● Given information
- - - - - - -

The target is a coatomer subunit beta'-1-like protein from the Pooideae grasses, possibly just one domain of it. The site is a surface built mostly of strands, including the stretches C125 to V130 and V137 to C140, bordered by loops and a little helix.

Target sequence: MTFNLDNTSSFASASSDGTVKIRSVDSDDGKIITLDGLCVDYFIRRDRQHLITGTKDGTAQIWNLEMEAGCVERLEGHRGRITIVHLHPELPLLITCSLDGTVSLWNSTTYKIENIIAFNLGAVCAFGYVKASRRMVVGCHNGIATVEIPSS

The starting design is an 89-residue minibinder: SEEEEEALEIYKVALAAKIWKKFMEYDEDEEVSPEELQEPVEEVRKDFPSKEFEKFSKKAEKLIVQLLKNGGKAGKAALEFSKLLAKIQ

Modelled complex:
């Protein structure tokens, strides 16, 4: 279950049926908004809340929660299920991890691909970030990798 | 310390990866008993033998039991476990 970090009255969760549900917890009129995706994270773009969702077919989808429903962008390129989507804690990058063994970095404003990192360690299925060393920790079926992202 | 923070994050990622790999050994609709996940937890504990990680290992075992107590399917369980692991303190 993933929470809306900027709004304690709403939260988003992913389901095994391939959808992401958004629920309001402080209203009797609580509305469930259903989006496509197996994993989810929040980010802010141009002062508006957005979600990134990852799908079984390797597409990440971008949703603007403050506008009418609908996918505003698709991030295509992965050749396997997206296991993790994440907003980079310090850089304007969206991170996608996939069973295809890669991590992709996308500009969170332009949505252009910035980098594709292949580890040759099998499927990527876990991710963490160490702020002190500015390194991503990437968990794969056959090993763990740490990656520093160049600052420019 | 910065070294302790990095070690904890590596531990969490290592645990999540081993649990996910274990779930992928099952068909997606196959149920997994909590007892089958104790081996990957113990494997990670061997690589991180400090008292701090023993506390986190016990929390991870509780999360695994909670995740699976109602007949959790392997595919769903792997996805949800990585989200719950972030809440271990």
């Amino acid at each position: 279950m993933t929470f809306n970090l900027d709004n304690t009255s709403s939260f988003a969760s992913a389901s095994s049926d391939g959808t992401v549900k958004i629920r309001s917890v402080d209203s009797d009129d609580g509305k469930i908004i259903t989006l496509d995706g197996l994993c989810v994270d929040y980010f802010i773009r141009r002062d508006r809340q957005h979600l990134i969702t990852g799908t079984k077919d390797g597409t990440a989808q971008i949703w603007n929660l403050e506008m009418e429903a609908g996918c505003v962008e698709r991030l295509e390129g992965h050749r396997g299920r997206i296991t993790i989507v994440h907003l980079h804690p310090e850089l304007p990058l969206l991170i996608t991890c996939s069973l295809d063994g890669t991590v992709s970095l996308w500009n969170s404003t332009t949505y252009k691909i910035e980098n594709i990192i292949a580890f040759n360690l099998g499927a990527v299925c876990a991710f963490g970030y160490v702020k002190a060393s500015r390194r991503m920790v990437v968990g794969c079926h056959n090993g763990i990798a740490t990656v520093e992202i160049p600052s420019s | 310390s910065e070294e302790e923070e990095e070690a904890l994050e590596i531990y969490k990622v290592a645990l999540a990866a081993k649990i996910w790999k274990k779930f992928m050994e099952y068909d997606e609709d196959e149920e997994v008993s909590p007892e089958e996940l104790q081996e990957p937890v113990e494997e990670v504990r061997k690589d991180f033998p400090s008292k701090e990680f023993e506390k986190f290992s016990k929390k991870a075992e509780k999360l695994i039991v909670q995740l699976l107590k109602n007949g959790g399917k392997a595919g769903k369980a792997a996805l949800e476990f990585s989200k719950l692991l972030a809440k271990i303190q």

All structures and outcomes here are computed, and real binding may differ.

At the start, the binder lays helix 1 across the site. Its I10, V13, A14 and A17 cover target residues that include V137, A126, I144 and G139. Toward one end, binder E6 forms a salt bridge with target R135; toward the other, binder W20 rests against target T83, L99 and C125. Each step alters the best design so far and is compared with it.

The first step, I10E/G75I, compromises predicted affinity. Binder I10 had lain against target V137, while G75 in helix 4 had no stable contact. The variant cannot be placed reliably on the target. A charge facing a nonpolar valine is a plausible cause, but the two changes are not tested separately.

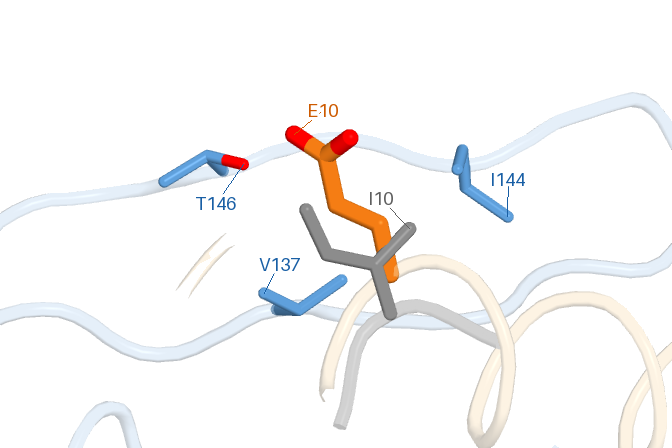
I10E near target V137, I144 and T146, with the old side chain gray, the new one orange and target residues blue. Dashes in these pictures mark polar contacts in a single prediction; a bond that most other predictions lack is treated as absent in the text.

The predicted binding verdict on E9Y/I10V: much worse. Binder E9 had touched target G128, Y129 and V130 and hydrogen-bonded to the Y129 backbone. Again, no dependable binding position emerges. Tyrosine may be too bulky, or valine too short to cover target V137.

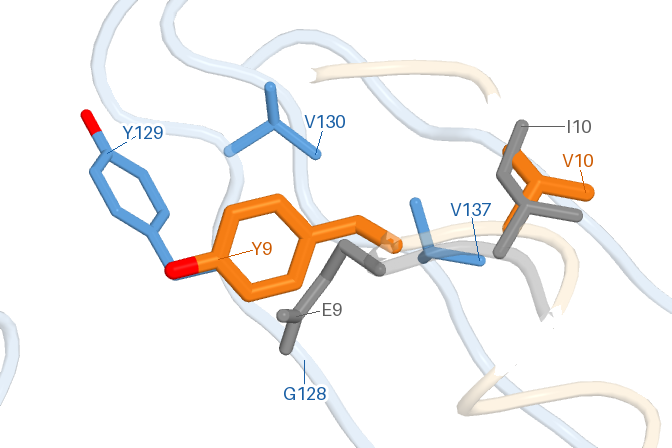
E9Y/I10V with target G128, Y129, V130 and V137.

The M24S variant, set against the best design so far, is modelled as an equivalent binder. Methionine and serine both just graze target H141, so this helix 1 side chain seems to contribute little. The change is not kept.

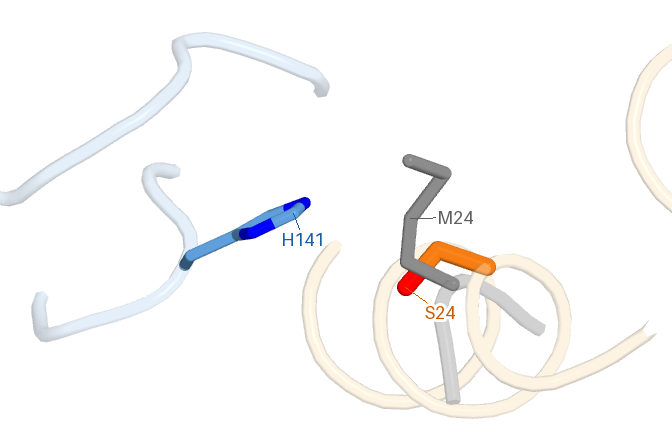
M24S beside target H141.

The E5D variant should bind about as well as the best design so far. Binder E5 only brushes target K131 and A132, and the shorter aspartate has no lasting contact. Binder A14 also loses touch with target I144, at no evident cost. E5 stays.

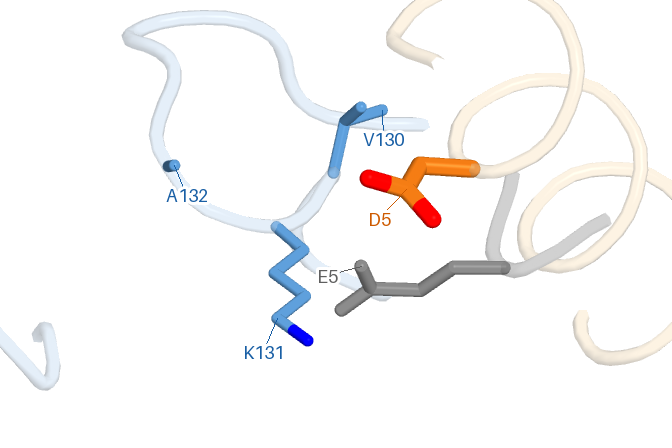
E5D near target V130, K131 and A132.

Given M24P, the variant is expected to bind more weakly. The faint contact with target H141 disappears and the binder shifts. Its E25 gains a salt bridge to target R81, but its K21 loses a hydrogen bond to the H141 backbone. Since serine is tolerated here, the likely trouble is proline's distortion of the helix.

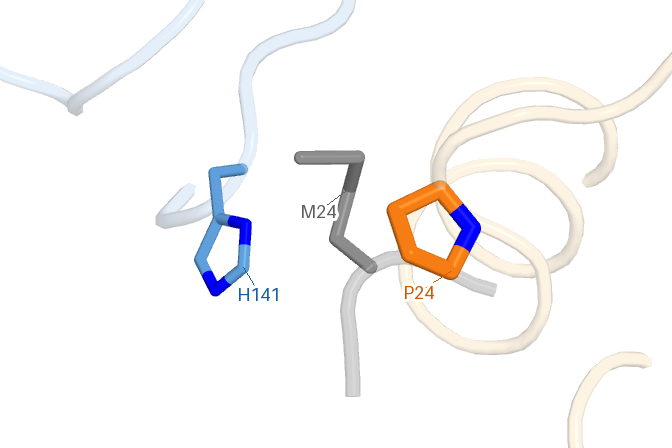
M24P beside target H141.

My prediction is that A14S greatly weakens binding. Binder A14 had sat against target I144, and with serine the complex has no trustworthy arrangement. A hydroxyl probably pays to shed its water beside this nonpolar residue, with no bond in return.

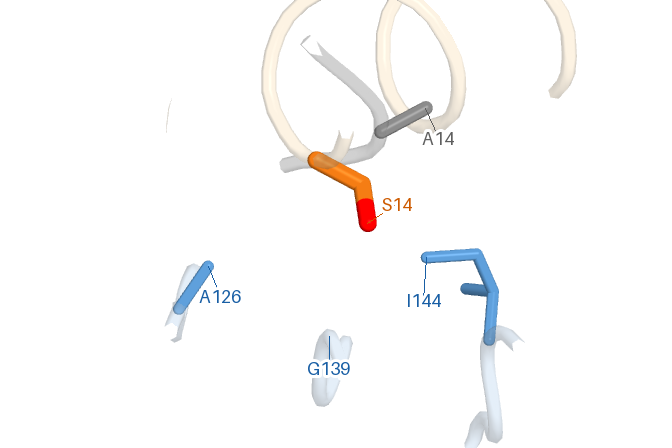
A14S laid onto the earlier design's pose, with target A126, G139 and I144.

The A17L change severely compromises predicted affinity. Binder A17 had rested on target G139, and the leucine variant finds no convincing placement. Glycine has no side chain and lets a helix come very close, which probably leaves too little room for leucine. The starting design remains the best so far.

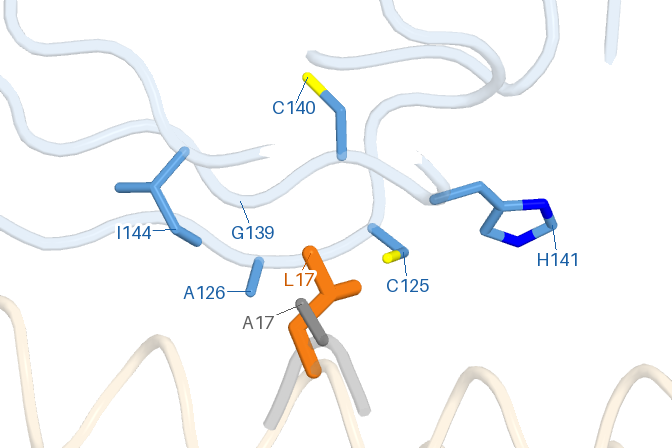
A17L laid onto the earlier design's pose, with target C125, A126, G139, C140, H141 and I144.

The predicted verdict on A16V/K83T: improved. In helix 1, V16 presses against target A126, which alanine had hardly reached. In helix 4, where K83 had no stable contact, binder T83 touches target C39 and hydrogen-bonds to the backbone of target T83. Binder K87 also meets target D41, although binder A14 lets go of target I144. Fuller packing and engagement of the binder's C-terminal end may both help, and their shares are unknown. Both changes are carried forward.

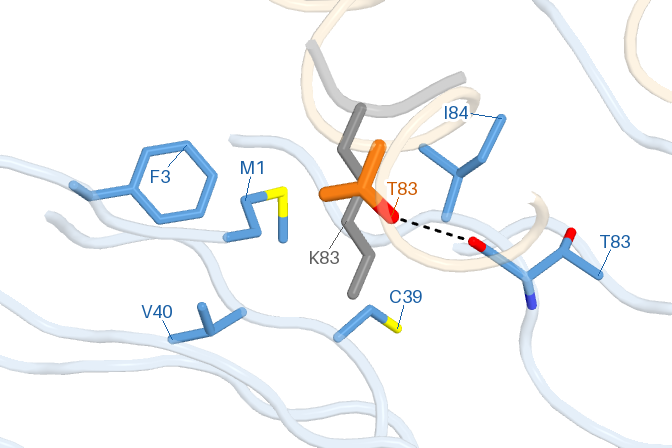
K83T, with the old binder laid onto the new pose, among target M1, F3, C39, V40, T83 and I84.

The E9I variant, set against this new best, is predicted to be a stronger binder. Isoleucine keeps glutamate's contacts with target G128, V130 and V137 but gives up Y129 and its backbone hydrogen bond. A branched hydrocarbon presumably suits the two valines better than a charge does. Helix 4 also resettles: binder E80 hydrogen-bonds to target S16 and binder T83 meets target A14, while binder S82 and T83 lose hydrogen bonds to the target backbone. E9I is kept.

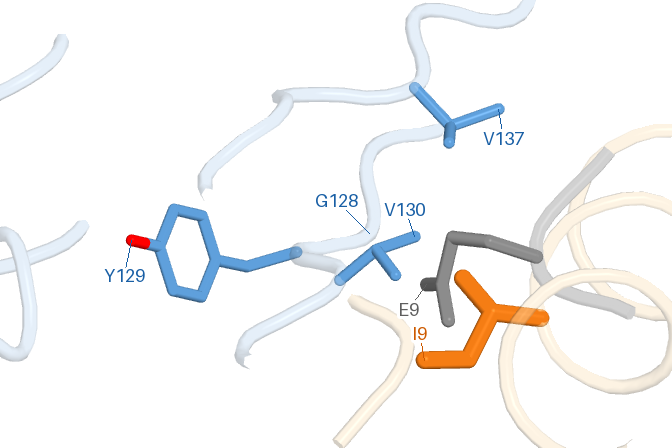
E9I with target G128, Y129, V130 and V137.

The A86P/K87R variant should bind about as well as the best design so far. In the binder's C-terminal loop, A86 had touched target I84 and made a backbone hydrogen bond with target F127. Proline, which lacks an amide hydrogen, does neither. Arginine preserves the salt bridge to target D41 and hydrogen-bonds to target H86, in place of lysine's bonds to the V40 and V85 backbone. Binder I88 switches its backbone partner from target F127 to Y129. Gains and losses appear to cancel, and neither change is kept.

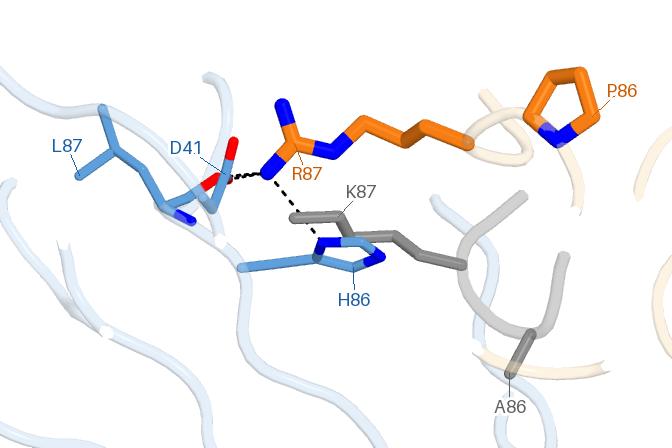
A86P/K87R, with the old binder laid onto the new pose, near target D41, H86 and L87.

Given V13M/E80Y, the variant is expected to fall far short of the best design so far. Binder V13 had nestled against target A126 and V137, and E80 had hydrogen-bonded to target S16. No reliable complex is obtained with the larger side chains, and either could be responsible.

- - - - - - -

● Exercise objective
Although the records hold pictures, the copy must not; give again exactly the lines from the one with "The predicted binding" through the one with "M24S beside target H141.".

● Your response
The predicted binding verdict on E9Y/I10V: much worse. Binder E9 had touched target G128, Y129 and V130 and hydrogen-bonded to the Y129 backbone. Again, no dependable binding position emerges. Tyrosine may be too bulky, or valine too short to cover target V137.

E9Y/I10V with target G128, Y129, V130 and V137.

The M24S variant, set against the best design so far, is modelled as an equivalent binder. Methionine and serine both just graze target H141, so this helix 1 side chain seems to contribute little. The change is not kept.

M24S beside target H141.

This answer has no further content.